I'm looking at doing the same thing in my house later this year. But, I want to emphasis that drilling through your windows/window frame can void your warranty. If these are new windows, you'll want to have that warranty in place just as an "what if" happens in the near future. You'll have to refer to your warranty documentation to see if drilling will void your warranty.

The Ademco 3/8" Diameter Miniature Press Fit Magnetic Contact looks pretty standard. Just to be on the cautious side, you can always measure your frame to see if you have enough space. Otherwise, I see no issues with installing these on your door and the frame. Also, I've seen them installed on the top of the door or the side of the door. That's your call.

You may want to re-consider and utilize non-recessed/surface mounted contact switches for your windows and its frame. First of all, research more about your windows. If they contain spring mechanisms in the inside of the window or the window frame, then you will not be able to drill a hole. Otherwise, if there are no physical obstructions, then you can normally drill the required diameter near the bottom of the window. You want to make sure that the hole is covered and not exposed to the outside environment. If exposed, you could use some sealant to protect the contacts. Also, if your windows are double-hung, you'll need contacts installed at the top and the bottom of the window. You can connect the two contacts in a series so that you don't have to run two sets of wire to the control panel.

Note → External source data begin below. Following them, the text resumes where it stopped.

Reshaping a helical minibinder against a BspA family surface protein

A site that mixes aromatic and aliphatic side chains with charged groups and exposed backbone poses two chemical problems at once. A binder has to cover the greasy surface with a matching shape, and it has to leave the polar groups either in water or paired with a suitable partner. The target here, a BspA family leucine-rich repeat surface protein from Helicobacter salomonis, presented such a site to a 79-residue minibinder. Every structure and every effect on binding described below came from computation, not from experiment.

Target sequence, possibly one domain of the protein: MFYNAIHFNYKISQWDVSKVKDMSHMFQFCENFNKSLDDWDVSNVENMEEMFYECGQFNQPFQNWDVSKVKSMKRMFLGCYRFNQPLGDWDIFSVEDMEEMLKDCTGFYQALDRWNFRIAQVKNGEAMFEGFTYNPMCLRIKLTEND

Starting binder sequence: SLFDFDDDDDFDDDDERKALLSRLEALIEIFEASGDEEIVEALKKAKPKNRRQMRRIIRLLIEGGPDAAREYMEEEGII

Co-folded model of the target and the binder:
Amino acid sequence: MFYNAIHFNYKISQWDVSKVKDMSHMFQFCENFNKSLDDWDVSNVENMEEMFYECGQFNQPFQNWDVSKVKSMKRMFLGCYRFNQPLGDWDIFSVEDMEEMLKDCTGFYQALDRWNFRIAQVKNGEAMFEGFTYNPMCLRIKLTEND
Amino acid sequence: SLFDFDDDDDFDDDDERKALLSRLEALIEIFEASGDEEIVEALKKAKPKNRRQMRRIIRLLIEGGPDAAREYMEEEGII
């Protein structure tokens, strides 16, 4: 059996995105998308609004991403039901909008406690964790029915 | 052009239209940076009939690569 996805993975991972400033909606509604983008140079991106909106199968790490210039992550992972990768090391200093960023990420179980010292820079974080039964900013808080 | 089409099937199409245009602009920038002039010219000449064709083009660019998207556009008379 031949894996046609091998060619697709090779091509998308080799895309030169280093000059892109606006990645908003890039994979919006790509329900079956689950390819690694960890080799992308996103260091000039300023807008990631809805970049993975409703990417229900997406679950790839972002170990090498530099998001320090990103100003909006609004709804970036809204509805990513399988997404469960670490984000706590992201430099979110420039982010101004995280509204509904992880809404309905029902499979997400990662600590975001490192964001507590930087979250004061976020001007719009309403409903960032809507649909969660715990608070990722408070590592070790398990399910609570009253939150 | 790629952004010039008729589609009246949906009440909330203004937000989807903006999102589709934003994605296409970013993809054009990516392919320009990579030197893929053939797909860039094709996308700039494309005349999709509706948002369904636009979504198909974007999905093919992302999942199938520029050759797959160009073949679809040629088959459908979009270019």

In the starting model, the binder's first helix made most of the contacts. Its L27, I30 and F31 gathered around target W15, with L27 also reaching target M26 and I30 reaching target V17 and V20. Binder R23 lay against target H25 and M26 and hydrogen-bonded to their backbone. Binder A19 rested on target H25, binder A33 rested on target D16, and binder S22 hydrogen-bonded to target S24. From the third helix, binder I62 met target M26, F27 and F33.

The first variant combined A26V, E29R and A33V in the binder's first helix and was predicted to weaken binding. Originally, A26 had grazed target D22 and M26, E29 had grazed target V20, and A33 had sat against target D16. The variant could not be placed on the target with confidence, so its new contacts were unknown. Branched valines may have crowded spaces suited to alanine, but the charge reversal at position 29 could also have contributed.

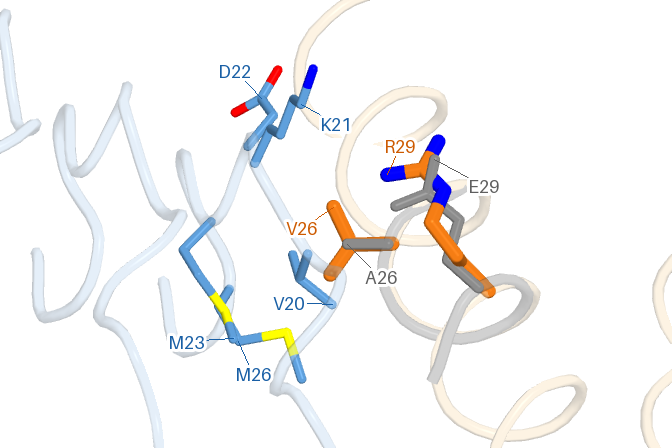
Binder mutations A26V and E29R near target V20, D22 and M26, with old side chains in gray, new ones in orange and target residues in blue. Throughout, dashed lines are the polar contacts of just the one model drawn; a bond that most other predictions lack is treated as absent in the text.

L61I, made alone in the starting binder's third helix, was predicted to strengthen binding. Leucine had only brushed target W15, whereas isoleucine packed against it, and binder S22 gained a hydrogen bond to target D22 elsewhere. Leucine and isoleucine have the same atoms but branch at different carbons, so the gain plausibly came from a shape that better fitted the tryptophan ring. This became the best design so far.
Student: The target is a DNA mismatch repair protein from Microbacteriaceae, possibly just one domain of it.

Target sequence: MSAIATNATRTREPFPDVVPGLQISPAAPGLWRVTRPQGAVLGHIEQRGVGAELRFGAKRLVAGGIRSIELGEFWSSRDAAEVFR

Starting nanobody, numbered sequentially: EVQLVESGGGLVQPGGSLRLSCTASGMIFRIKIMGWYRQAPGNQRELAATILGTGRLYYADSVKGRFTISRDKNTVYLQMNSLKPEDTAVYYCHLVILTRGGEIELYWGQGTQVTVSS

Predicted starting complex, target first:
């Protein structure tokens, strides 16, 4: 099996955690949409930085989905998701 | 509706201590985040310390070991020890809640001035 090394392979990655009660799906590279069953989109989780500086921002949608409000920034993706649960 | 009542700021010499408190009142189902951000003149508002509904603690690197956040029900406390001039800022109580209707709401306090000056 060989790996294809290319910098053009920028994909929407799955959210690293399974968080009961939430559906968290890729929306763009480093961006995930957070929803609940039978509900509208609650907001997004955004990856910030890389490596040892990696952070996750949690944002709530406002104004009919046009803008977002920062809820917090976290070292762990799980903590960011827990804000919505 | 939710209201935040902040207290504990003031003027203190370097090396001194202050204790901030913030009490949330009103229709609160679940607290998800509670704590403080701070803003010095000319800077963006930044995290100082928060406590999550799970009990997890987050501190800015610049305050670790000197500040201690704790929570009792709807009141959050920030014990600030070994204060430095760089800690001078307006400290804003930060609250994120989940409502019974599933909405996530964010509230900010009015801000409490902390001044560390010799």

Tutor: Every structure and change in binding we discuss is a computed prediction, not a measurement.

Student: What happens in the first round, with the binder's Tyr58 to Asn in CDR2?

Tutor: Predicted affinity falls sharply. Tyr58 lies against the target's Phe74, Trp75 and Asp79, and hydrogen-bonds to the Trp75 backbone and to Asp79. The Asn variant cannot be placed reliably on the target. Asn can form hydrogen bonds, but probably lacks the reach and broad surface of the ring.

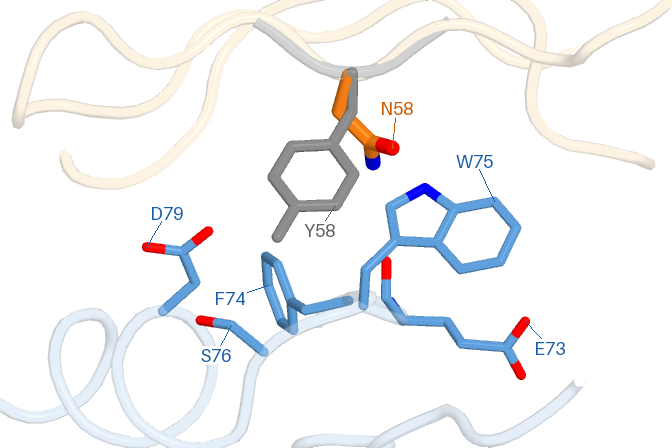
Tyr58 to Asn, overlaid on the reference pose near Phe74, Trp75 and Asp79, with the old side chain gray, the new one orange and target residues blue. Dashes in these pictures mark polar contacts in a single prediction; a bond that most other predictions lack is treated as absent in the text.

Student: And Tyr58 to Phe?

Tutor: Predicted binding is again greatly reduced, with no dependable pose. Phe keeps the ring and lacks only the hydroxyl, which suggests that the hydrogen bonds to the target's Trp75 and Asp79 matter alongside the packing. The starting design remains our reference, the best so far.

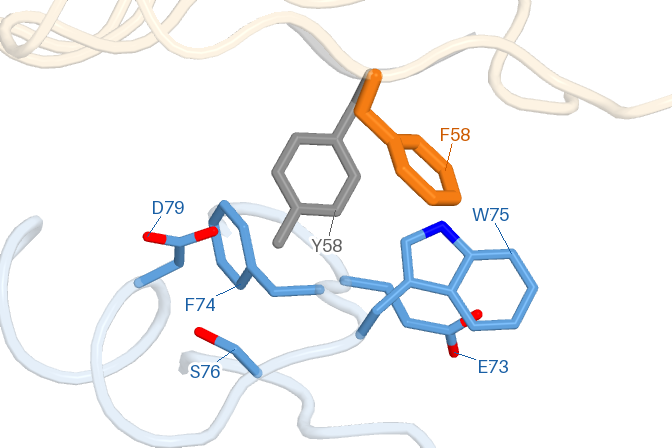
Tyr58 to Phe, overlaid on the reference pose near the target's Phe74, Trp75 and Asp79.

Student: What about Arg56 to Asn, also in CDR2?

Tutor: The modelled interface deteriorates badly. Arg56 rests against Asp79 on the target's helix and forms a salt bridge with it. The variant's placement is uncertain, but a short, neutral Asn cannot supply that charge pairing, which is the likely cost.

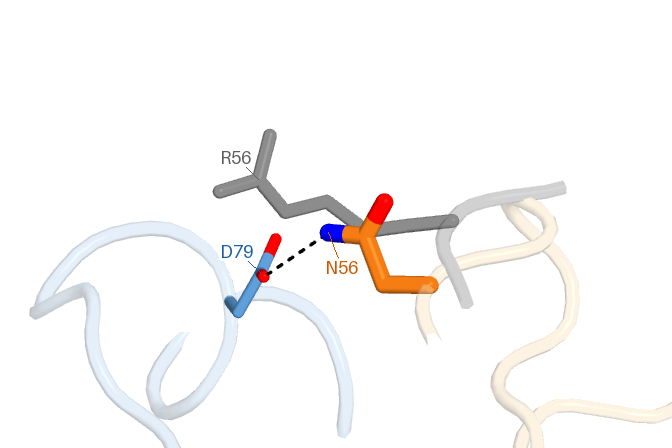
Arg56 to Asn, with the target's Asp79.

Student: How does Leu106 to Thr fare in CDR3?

All the recessed options you provided are for different scenarios of windows/doors. Normally, regular sized contacts are used except where these sensors may be too large to fit the door or window frame. Stubby contacts would be used in such occassion. The stubby/earth magnet contacts are great for window applications because of the size of the magnet (depending on your window type, you may not need to drill into your window to fit the magnet).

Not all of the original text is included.